*** Opening The data ***

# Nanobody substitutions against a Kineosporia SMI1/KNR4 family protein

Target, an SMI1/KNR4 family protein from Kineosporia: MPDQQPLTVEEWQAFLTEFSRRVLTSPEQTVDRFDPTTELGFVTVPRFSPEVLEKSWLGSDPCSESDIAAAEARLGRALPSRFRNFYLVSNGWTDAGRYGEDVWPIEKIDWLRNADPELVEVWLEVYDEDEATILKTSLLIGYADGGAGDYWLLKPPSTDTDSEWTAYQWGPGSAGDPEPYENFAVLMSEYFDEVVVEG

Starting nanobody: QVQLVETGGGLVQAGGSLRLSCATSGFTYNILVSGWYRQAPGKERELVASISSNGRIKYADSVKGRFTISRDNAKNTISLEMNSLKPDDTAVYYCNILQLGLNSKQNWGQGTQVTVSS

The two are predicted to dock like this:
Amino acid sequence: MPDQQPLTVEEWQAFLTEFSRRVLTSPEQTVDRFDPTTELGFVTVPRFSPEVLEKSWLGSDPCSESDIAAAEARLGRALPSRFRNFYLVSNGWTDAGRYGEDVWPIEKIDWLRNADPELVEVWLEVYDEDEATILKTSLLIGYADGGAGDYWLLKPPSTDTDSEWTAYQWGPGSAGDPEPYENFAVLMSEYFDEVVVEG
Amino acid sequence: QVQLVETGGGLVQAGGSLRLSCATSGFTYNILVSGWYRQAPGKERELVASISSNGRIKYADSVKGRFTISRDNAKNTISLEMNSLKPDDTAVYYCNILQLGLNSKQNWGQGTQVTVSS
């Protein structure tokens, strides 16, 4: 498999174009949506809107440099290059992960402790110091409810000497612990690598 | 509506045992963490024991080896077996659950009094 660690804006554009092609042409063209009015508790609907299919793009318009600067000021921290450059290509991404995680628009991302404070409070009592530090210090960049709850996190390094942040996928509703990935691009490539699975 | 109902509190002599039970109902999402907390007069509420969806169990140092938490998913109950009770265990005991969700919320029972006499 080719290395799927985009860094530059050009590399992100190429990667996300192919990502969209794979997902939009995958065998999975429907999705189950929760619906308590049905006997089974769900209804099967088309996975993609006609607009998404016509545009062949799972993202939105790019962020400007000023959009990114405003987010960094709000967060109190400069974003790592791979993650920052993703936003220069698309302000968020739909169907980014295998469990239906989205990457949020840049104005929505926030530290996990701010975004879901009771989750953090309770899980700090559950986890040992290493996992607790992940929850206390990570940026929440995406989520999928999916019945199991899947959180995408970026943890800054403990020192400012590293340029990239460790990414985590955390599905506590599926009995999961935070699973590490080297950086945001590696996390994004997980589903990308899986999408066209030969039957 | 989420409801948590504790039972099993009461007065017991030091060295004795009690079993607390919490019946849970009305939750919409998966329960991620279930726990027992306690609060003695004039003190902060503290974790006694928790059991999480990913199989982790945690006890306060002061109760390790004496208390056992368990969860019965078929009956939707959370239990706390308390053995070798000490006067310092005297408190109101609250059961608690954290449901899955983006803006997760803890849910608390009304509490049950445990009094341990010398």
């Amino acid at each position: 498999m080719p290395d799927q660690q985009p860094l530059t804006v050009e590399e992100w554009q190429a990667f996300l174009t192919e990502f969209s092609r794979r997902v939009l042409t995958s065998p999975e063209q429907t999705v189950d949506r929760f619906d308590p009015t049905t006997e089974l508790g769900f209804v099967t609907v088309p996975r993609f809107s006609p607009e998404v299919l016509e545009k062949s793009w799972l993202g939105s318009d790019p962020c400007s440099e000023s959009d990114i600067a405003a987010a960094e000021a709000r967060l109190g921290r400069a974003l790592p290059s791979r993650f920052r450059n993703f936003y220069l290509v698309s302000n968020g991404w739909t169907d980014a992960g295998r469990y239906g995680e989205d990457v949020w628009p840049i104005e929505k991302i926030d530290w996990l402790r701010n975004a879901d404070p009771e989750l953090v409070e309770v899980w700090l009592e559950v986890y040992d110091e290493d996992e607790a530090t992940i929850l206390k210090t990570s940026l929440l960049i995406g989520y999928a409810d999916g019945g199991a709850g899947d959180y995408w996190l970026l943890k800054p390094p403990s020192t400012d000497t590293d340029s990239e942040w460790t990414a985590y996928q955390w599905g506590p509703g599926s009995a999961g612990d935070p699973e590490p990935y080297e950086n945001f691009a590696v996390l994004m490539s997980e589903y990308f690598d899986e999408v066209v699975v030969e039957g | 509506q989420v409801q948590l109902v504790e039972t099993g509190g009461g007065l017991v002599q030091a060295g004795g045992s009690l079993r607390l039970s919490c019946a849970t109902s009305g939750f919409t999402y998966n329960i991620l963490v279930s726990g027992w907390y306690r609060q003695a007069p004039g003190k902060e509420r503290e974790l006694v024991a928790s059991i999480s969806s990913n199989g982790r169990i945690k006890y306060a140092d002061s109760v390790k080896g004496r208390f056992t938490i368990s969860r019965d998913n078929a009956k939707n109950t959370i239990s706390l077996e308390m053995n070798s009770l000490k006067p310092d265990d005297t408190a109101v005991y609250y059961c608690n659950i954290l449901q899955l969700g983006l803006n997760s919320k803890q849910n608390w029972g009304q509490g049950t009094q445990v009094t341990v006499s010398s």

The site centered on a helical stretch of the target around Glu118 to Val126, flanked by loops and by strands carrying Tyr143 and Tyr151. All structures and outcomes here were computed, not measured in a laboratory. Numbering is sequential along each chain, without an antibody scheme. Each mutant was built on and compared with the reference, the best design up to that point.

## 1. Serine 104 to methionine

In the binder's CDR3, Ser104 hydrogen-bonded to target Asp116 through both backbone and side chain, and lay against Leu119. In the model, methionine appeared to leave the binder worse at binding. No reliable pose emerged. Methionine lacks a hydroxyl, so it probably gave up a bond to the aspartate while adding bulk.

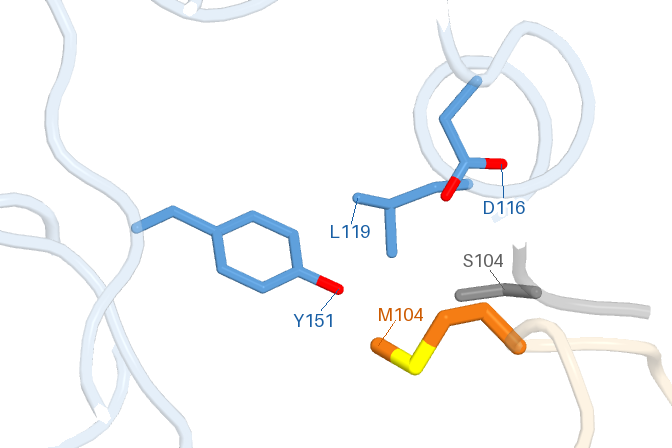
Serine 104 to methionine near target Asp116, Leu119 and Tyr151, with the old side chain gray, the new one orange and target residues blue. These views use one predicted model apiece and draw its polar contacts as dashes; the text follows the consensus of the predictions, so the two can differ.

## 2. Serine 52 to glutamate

*** Closing The data ***

Problem statement:
Across the entries above, find each line with the word "QVQLVETGGGLVQAGGSLRLSCATSGFTYNILVSGWYRQAPGKERELVASISSNGRIKYADSVKGRFTISRDNAKNTISLEMNSLKPDDTAVYYCNILQLGLNSKQNWGQGTQVTVSS" and please copy it out.

Exercise response:
Starting nanobody: QVQLVETGGGLVQAGGSLRLSCATSGFTYNILVSGWYRQAPGKERELVASISSNGRIKYADSVKGRFTISRDNAKNTISLEMNSLKPDDTAVYYCNILQLGLNSKQNWGQGTQVTVSS
Amino acid sequence: QVQLVETGGGLVQAGGSLRLSCATSGFTYNILVSGWYRQAPGKERELVASISSNGRIKYADSVKGRFTISRDNAKNTISLEMNSLKPDDTAVYYCNILQLGLNSKQNWGQGTQVTVSS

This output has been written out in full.